大根のアミラーゼは、胃の内部にてデンプンなどの糖類の分解を手助けして、胃腸の機能を活発化させる効果があり、さらに辛み成分でもあるイソチオシアネートも胃液の分泌を促進させてくれる効果があります。

 

辛み成分であるイソチオシアネートは、大根を削ったりした際に作られる成分であり、イソチオシアネートと言う成分単体がある訳ではなく、大根に含まれるそれぞれ別な成分が大根の細胞内にあり、それらが擦り下ろされて細かくなった際に化学反応を起こして辛み成分が発生します。

イソチオシアネートには強力な殺菌成分があるとされており、辛いので痛いかもしれないけれども口内炎や歯肉炎などの口の中の炎症に効くとされています。

しかし、大根おろしなどで下ろして使う際にはイソチオシアネートは揮発性が高いため、早々に食べないと本来の効果を得られないのに注意です。

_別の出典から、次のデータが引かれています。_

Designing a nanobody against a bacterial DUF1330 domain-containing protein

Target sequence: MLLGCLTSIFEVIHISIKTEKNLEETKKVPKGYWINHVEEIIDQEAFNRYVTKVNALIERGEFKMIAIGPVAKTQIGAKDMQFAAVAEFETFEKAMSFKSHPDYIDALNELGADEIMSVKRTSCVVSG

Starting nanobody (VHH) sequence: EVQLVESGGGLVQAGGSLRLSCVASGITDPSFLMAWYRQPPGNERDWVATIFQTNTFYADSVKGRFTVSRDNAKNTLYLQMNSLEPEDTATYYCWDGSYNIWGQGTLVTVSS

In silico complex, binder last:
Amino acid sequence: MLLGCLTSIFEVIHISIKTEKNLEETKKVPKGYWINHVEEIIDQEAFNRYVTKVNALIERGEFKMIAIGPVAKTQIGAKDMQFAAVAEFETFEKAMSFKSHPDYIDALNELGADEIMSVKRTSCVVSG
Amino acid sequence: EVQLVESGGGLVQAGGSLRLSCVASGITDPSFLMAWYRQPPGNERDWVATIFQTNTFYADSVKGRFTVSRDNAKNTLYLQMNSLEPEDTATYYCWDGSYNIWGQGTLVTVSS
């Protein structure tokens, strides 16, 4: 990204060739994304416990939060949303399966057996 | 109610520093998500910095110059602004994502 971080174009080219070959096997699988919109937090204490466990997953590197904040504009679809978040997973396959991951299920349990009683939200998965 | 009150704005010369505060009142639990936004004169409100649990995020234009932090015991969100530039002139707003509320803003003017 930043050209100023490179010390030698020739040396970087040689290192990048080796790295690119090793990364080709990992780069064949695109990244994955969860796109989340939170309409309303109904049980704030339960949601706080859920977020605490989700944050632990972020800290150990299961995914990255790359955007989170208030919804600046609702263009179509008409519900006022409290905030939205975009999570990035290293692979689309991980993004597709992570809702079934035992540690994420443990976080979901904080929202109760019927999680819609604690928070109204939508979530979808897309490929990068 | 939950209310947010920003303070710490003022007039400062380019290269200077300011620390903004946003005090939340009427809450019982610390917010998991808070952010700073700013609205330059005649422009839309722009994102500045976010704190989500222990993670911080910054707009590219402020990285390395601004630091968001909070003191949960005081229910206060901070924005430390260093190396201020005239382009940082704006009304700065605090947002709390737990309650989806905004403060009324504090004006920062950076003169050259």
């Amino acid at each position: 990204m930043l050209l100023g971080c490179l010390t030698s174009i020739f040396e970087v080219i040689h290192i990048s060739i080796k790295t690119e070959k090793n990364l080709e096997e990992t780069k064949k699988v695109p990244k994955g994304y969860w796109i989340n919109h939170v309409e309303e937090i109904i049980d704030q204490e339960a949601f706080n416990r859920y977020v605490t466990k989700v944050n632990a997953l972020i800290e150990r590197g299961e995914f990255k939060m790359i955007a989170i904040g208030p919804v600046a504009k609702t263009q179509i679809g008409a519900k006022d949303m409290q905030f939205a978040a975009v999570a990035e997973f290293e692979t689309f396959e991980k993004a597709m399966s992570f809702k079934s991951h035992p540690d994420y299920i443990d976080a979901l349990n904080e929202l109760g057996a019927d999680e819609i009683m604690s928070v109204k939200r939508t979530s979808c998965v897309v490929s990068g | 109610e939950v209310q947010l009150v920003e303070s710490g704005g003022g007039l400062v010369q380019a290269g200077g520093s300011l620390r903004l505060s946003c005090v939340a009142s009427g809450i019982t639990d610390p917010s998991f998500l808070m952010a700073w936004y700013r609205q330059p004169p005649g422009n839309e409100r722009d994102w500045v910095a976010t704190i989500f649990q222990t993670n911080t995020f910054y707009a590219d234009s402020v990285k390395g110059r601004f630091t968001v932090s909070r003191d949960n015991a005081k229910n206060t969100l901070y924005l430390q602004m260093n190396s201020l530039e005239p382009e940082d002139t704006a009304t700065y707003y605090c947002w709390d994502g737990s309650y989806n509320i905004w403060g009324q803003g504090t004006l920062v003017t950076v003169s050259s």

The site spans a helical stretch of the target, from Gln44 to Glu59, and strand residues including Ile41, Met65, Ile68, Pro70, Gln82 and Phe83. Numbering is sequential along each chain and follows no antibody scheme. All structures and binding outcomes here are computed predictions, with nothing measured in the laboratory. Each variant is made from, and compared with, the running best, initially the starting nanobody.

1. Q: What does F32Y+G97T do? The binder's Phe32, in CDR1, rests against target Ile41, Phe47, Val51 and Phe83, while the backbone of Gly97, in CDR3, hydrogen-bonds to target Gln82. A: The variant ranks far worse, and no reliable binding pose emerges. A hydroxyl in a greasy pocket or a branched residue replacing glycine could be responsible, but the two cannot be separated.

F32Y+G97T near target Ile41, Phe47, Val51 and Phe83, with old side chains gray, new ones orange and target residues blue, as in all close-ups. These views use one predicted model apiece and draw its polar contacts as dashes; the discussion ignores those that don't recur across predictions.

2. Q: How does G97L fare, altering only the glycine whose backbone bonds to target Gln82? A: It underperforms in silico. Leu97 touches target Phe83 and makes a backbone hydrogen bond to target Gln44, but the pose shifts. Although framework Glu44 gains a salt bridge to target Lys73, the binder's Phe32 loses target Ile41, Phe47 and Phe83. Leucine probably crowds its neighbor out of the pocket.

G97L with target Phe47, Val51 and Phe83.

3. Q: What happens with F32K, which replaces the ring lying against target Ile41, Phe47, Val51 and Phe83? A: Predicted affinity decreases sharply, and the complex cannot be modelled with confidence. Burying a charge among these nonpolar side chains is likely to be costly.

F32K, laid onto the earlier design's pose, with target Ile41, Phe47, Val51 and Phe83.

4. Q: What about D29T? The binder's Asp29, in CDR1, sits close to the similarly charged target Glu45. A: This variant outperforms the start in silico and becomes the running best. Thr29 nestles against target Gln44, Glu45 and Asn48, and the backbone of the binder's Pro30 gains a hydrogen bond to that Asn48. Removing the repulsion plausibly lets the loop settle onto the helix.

ですが逆に、辛みが苦手な方は少し時間を置くことにより辛みがなくなるので、辛いのは苦手だけれども大根おろしをかけて食べたい場合には少し置くと食べやすくなるでしょう。

ちなみに加熱するとさらに辛みが飛びやすくなり甘みが出てきます。

 

寒い時期、どんな料理にも合う大根の良い季節です。ちょうどこの時期ですとおでんなどでも大根は大活躍します。筆者も今夜はおろしそばが食べたい気分になって来ましたので今日はこの辺りでお暇します。